__Problem to solve__
Would you return the lines from the one that contains "F to L at position 12, with" to the last line of the entries below, exactly and with nothing added?

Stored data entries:
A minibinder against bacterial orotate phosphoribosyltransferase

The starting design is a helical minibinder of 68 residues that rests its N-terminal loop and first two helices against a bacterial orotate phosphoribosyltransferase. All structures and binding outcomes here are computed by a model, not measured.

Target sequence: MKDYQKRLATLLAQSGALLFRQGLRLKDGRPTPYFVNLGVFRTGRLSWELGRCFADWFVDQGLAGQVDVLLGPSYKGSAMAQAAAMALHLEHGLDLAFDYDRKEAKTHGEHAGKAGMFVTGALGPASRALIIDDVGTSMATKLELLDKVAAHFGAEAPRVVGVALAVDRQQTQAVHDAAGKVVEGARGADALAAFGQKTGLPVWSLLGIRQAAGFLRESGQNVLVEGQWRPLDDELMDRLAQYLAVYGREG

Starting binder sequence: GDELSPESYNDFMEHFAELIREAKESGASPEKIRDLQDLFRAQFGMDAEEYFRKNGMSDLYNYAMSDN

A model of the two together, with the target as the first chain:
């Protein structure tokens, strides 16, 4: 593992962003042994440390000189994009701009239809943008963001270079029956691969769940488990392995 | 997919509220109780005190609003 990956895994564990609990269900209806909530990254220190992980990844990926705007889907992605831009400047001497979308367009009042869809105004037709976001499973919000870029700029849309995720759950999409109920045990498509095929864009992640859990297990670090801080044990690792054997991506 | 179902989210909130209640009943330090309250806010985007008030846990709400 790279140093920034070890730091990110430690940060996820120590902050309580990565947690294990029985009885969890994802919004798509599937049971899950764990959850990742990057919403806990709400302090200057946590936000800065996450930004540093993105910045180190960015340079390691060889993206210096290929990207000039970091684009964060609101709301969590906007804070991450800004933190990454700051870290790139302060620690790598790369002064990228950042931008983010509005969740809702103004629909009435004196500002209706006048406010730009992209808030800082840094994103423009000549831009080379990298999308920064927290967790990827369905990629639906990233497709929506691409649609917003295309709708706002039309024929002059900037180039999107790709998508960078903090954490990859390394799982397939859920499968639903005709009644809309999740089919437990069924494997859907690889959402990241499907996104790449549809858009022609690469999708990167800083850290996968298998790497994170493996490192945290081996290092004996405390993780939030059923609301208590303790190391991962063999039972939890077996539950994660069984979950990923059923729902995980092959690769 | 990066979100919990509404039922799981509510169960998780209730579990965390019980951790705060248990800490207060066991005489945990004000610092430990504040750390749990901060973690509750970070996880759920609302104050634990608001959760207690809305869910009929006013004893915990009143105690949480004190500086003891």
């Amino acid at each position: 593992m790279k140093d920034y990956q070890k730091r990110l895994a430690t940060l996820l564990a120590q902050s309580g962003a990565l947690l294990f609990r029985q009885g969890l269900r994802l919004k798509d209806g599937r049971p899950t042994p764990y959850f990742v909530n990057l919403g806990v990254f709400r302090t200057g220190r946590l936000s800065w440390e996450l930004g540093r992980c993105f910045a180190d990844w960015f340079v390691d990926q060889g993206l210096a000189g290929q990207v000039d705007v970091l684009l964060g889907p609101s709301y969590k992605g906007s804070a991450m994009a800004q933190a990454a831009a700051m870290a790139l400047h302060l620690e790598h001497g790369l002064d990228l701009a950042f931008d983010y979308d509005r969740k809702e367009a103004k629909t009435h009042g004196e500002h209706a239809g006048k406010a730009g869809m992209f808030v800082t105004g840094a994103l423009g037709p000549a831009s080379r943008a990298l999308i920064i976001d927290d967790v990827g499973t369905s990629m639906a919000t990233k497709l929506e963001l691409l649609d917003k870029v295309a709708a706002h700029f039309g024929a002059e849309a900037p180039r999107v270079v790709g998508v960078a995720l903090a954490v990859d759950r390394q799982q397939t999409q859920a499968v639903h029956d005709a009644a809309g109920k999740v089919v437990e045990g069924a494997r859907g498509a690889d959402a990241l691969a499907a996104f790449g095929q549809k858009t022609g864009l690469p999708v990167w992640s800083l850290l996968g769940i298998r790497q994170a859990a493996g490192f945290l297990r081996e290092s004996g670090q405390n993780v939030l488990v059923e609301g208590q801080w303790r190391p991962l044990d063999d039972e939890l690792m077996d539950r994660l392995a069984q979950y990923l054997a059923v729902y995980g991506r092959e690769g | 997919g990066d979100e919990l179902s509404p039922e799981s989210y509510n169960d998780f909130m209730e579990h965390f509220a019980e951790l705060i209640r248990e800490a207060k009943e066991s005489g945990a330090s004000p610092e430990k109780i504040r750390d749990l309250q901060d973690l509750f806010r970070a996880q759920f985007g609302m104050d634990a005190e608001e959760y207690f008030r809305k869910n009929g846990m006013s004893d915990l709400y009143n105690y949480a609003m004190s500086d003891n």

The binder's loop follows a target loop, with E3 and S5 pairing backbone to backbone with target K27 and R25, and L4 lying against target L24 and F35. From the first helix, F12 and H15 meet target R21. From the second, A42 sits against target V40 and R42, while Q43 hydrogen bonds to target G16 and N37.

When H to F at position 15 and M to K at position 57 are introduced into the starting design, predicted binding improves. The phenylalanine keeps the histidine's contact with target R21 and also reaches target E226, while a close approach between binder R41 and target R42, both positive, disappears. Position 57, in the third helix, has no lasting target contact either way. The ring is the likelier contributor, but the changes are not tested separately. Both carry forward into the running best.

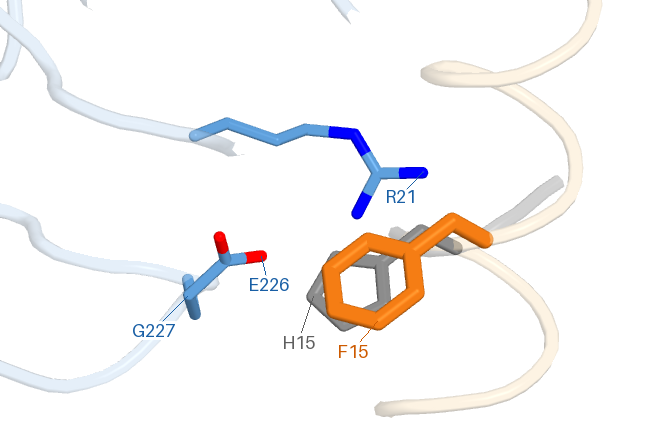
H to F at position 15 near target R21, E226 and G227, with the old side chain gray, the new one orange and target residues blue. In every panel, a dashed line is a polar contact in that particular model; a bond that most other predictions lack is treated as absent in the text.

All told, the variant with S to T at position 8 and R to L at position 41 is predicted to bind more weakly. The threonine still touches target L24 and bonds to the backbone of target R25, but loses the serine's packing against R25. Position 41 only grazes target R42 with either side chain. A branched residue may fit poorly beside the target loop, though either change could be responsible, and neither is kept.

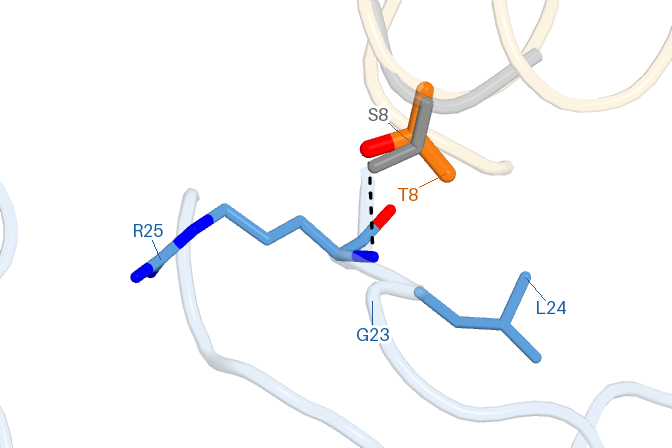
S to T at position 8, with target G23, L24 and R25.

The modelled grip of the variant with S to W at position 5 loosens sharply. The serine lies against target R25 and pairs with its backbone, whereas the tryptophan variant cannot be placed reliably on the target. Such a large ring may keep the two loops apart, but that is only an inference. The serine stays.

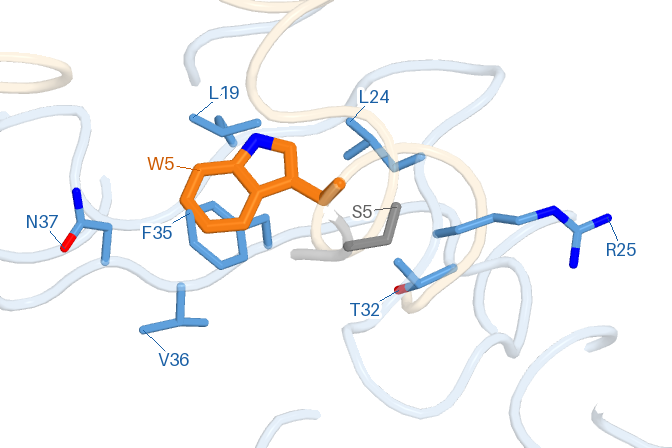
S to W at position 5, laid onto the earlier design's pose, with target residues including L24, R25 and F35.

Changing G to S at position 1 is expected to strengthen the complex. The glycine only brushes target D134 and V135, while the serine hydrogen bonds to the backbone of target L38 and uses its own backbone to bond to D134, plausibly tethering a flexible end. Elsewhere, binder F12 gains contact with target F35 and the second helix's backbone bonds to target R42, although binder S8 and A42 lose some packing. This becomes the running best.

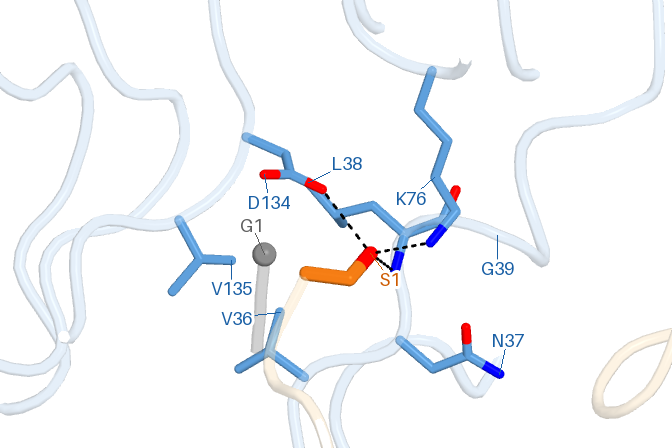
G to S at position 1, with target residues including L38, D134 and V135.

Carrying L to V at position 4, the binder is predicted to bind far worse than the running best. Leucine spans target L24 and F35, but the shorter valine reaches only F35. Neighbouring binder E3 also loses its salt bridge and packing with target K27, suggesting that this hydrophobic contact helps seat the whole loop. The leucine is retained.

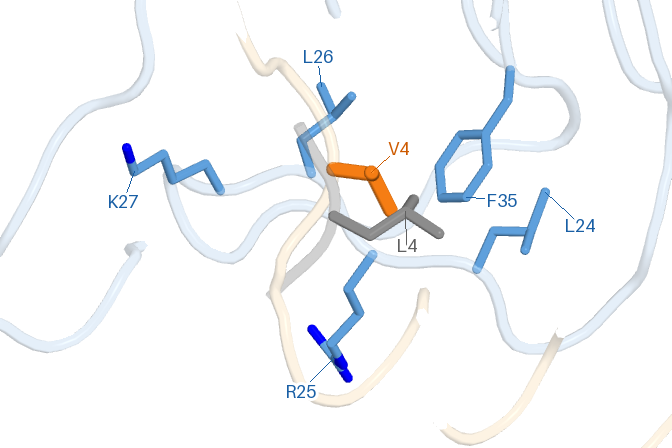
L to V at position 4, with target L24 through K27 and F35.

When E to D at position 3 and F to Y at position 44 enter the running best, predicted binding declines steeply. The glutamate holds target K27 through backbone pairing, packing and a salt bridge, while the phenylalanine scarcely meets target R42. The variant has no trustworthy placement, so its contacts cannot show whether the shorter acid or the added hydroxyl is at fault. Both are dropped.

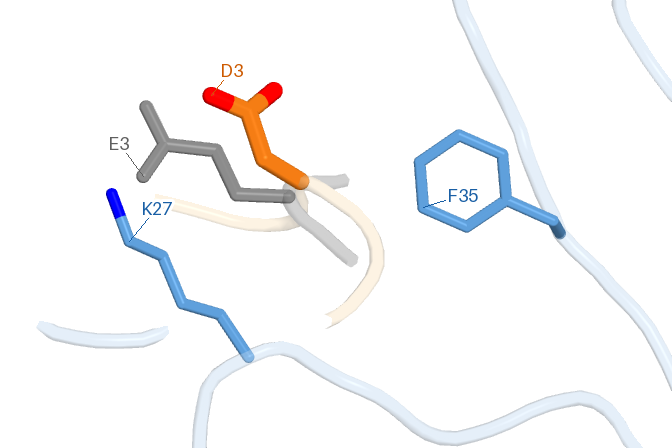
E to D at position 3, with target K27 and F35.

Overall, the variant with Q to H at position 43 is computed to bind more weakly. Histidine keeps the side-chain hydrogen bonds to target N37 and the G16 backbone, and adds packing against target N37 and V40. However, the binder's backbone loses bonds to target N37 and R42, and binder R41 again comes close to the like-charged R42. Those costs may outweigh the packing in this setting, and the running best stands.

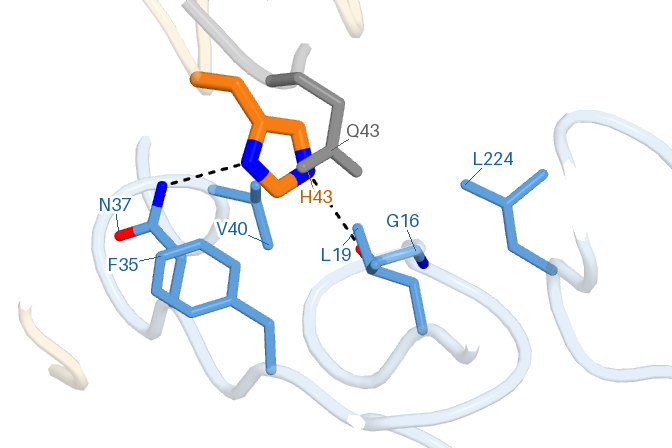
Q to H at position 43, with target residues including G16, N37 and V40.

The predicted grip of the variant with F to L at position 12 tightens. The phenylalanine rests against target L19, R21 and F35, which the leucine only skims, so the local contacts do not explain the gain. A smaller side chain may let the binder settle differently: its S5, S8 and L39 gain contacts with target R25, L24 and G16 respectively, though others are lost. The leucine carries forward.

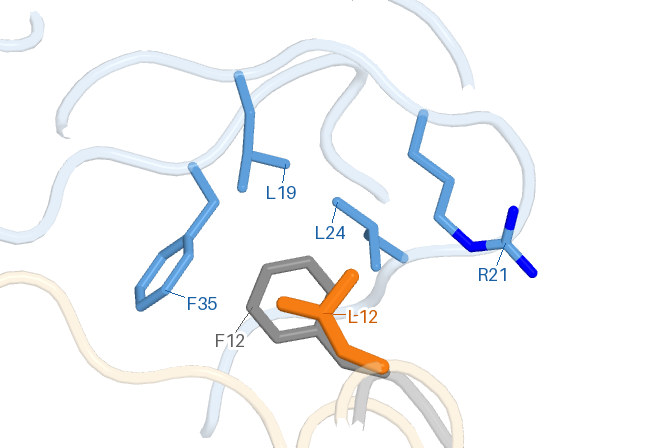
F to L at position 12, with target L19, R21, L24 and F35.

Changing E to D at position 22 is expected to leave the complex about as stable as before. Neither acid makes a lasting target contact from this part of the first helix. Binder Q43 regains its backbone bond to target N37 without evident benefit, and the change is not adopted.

__Solution below__
F to L at position 12, with target L19, R21, L24 and F35.

Changing E to D at position 22 is expected to leave the complex about as stable as before. Neither acid makes a lasting target contact from this part of the first helix. Binder Q43 regains its backbone bond to target N37 without evident benefit, and the change is not adopted.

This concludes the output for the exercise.